## Prompt
Below is a block of entries; repeat exactly the lines starting at the line that contains "Analyst: That tyrosine, target" and ending at the line that contains "Engineer: And G52F with D77Y?", both included.

## Working data

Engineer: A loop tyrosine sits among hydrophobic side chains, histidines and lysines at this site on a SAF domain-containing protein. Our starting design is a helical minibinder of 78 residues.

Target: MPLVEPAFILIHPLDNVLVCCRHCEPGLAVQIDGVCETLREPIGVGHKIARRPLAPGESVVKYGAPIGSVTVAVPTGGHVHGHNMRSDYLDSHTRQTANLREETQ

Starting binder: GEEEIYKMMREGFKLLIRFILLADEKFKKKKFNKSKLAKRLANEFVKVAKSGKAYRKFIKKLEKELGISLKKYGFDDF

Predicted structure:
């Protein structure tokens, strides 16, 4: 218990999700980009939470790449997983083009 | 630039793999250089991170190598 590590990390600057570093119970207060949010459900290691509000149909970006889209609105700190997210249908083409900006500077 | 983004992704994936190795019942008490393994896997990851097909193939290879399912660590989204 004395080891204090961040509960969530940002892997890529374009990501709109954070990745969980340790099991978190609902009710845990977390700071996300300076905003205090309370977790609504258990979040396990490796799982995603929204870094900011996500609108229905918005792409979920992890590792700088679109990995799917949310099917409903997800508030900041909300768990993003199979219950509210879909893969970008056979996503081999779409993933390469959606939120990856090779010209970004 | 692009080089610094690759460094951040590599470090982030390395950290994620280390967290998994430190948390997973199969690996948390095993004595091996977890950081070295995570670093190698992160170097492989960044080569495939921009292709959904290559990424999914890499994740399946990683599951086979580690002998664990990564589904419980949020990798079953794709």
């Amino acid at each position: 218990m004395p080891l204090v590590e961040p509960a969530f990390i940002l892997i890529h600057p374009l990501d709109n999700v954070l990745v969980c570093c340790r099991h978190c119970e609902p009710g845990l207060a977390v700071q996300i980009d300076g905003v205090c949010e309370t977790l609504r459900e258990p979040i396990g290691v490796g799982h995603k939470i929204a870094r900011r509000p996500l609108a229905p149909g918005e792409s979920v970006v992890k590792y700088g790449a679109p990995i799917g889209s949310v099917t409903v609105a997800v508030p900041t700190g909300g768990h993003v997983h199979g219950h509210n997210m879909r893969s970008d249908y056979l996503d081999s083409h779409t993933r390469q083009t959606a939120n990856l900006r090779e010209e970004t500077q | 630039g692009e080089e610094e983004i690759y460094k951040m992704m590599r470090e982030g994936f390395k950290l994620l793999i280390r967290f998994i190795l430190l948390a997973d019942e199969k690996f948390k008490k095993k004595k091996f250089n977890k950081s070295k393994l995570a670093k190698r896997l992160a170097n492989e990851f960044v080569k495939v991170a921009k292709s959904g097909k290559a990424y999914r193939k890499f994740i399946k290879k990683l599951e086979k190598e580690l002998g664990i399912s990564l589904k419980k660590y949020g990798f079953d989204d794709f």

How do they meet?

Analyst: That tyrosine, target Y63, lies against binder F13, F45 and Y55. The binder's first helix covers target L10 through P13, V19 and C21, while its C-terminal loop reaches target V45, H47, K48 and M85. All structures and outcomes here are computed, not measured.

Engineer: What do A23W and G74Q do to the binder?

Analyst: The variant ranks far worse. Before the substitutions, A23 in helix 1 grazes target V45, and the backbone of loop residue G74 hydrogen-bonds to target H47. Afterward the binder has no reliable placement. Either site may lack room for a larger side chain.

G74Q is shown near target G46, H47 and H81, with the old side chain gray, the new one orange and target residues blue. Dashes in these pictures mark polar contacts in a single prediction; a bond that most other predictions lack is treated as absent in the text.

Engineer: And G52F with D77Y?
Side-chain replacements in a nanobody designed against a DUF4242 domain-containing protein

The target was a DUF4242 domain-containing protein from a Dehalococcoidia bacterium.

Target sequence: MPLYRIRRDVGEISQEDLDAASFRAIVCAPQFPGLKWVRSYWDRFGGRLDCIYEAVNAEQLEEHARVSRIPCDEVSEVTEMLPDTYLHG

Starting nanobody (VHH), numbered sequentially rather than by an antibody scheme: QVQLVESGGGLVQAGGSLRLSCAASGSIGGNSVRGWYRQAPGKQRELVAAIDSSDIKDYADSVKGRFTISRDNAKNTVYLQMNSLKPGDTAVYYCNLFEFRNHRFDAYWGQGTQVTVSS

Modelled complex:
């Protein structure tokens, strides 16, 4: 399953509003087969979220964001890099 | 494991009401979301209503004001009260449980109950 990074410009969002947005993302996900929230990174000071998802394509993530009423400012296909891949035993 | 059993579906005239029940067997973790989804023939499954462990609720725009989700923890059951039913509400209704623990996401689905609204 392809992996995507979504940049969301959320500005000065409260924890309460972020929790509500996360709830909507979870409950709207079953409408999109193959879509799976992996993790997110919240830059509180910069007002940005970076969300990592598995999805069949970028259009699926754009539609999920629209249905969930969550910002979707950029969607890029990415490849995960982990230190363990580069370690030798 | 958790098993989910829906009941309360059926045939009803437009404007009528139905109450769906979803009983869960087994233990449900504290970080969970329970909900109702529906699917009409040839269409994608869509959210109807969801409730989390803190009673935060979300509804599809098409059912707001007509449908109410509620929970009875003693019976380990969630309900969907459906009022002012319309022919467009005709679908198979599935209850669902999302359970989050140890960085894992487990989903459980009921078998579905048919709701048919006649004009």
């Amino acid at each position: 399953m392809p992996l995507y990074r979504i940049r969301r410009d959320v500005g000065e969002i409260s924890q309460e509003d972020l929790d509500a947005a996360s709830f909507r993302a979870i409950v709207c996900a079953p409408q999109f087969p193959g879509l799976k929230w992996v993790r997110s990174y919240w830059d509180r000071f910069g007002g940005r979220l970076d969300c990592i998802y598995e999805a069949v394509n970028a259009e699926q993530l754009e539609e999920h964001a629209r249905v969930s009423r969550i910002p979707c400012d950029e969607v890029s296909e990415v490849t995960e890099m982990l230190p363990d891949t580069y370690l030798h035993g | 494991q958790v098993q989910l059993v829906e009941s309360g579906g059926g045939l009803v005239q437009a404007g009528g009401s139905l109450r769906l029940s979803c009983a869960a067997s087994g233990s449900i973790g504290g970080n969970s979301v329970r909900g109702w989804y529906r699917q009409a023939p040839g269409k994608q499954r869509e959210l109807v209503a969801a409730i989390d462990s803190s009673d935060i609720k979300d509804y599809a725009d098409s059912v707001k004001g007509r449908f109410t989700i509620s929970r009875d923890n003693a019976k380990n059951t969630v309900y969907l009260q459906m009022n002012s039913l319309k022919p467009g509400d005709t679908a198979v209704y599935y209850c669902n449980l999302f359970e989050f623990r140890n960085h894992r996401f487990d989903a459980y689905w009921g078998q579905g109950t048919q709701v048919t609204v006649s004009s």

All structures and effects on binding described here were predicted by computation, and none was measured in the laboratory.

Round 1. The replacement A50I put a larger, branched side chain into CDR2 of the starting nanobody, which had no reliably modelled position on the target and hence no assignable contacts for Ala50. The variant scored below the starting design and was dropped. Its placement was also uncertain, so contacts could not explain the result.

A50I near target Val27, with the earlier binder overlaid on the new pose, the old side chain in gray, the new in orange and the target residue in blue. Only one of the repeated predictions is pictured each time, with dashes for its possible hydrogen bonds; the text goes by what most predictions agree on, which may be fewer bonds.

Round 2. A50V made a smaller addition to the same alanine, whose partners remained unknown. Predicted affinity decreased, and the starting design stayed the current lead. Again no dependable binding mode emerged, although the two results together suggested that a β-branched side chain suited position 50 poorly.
...
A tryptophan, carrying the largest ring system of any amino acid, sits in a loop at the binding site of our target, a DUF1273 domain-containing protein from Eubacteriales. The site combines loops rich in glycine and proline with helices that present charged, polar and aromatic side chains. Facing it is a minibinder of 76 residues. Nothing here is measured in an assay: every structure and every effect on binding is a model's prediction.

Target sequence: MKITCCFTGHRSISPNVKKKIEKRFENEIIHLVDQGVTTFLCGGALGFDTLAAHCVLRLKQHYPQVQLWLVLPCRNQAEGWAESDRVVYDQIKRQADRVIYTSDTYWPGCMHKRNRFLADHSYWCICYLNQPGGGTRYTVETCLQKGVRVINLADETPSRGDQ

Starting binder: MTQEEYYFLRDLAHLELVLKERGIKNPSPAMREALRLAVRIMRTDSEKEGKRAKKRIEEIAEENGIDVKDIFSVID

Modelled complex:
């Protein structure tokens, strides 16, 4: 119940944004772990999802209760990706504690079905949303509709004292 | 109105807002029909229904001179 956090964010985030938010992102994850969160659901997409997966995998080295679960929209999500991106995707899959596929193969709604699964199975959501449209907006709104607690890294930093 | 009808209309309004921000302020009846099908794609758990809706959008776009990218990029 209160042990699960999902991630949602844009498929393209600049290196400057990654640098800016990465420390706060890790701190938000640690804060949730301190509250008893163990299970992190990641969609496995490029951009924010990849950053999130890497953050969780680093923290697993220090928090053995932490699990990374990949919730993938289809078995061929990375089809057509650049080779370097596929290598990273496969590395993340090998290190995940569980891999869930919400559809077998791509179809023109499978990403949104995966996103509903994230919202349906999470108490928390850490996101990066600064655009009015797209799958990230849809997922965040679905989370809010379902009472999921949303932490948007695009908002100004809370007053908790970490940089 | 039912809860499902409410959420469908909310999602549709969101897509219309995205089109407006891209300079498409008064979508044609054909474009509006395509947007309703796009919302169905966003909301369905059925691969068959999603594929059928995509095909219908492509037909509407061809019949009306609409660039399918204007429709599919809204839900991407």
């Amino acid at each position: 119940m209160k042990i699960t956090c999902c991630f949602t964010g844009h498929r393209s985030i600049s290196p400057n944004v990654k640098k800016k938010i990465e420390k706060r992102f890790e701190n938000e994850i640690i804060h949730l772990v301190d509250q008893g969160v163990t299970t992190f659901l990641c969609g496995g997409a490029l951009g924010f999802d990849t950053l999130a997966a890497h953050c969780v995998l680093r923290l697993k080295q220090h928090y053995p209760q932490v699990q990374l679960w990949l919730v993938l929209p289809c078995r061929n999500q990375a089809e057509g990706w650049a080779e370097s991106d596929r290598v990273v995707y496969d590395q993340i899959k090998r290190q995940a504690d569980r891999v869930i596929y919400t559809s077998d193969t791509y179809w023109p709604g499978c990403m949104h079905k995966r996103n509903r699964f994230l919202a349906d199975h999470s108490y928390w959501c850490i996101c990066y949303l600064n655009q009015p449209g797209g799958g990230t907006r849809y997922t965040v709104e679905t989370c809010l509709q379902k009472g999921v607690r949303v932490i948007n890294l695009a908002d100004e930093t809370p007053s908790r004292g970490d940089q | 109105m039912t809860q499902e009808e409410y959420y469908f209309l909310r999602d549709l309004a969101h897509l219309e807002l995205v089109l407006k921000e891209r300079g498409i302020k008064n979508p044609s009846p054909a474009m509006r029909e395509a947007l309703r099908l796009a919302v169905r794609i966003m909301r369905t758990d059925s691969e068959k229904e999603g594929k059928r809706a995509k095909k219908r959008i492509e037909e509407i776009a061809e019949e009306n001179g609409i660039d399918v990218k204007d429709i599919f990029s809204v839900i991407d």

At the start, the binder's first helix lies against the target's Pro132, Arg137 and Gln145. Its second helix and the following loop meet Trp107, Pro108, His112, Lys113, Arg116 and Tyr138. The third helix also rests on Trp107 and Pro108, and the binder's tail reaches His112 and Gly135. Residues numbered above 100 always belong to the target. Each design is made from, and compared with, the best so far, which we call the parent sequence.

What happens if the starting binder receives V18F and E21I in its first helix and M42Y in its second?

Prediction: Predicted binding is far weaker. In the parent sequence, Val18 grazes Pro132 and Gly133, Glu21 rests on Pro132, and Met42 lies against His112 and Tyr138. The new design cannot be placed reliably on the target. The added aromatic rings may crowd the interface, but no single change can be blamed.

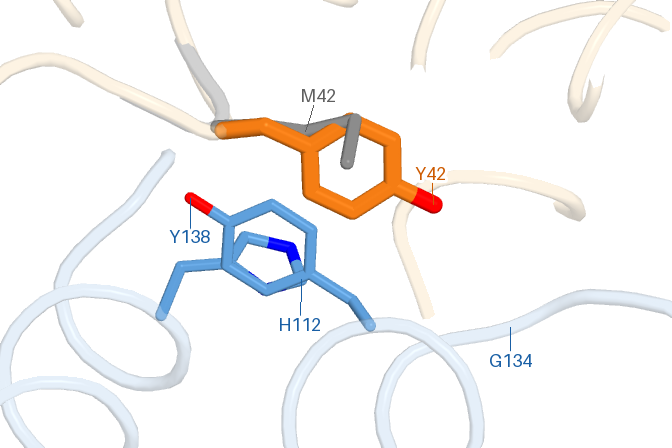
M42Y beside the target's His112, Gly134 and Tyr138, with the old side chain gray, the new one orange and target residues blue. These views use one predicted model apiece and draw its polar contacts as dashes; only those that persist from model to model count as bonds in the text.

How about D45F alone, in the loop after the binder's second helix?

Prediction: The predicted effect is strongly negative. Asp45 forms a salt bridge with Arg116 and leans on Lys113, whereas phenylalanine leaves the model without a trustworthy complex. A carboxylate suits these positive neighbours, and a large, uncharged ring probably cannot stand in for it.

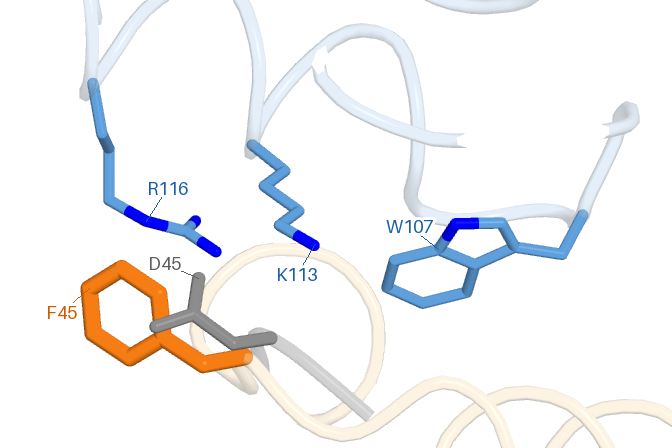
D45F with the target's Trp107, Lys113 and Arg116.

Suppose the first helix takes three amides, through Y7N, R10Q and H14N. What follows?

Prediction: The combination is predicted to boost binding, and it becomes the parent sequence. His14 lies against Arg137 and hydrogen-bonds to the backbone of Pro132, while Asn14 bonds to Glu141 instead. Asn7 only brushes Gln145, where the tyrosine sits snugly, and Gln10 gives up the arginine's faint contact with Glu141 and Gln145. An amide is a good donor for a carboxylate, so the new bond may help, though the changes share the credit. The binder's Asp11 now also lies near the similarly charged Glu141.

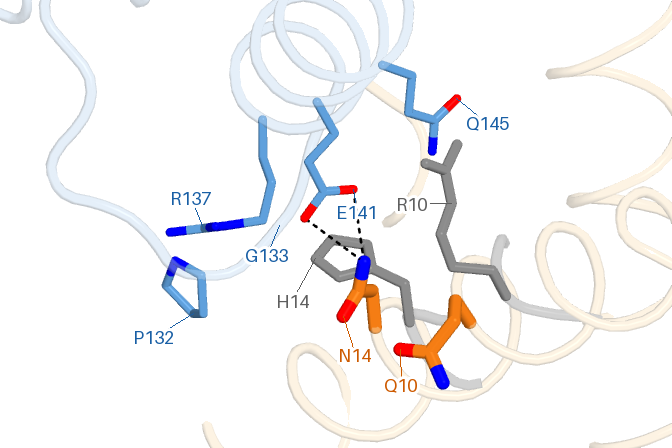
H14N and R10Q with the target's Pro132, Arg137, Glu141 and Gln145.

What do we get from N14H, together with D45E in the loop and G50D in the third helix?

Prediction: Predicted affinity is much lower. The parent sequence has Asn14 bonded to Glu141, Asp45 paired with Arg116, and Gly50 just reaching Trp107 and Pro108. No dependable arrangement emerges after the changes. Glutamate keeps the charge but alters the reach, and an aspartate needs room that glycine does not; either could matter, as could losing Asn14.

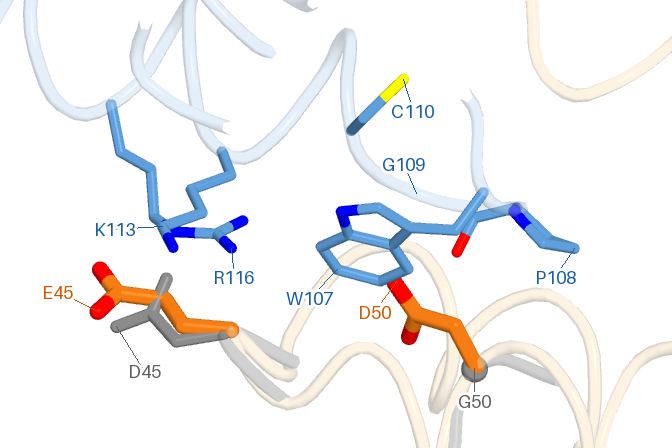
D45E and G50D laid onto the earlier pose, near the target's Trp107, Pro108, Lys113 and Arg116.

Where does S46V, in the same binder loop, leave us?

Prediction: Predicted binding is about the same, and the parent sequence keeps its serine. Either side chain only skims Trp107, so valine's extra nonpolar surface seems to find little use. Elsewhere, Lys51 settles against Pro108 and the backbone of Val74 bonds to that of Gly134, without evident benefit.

## Expected answer
Analyst: That tyrosine, target Y63, lies against binder F13, F45 and Y55. The binder's first helix covers target L10 through P13, V19 and C21, while its C-terminal loop reaches target V45, H47, K48 and M85. All structures and outcomes here are computed, not measured.

Engineer: What do A23W and G74Q do to the binder?

Analyst: The variant ranks far worse. Before the substitutions, A23 in helix 1 grazes target V45, and the backbone of loop residue G74 hydrogen-bonds to target H47. Afterward the binder has no reliable placement. Either site may lack room for a larger side chain.

G74Q is shown near target G46, H47 and H81, with the old side chain gray, the new one orange and target residues blue. Dashes in these pictures mark polar contacts in a single prediction; a bond that most other predictions lack is treated as absent in the text.

Engineer: And G52F with D77Y?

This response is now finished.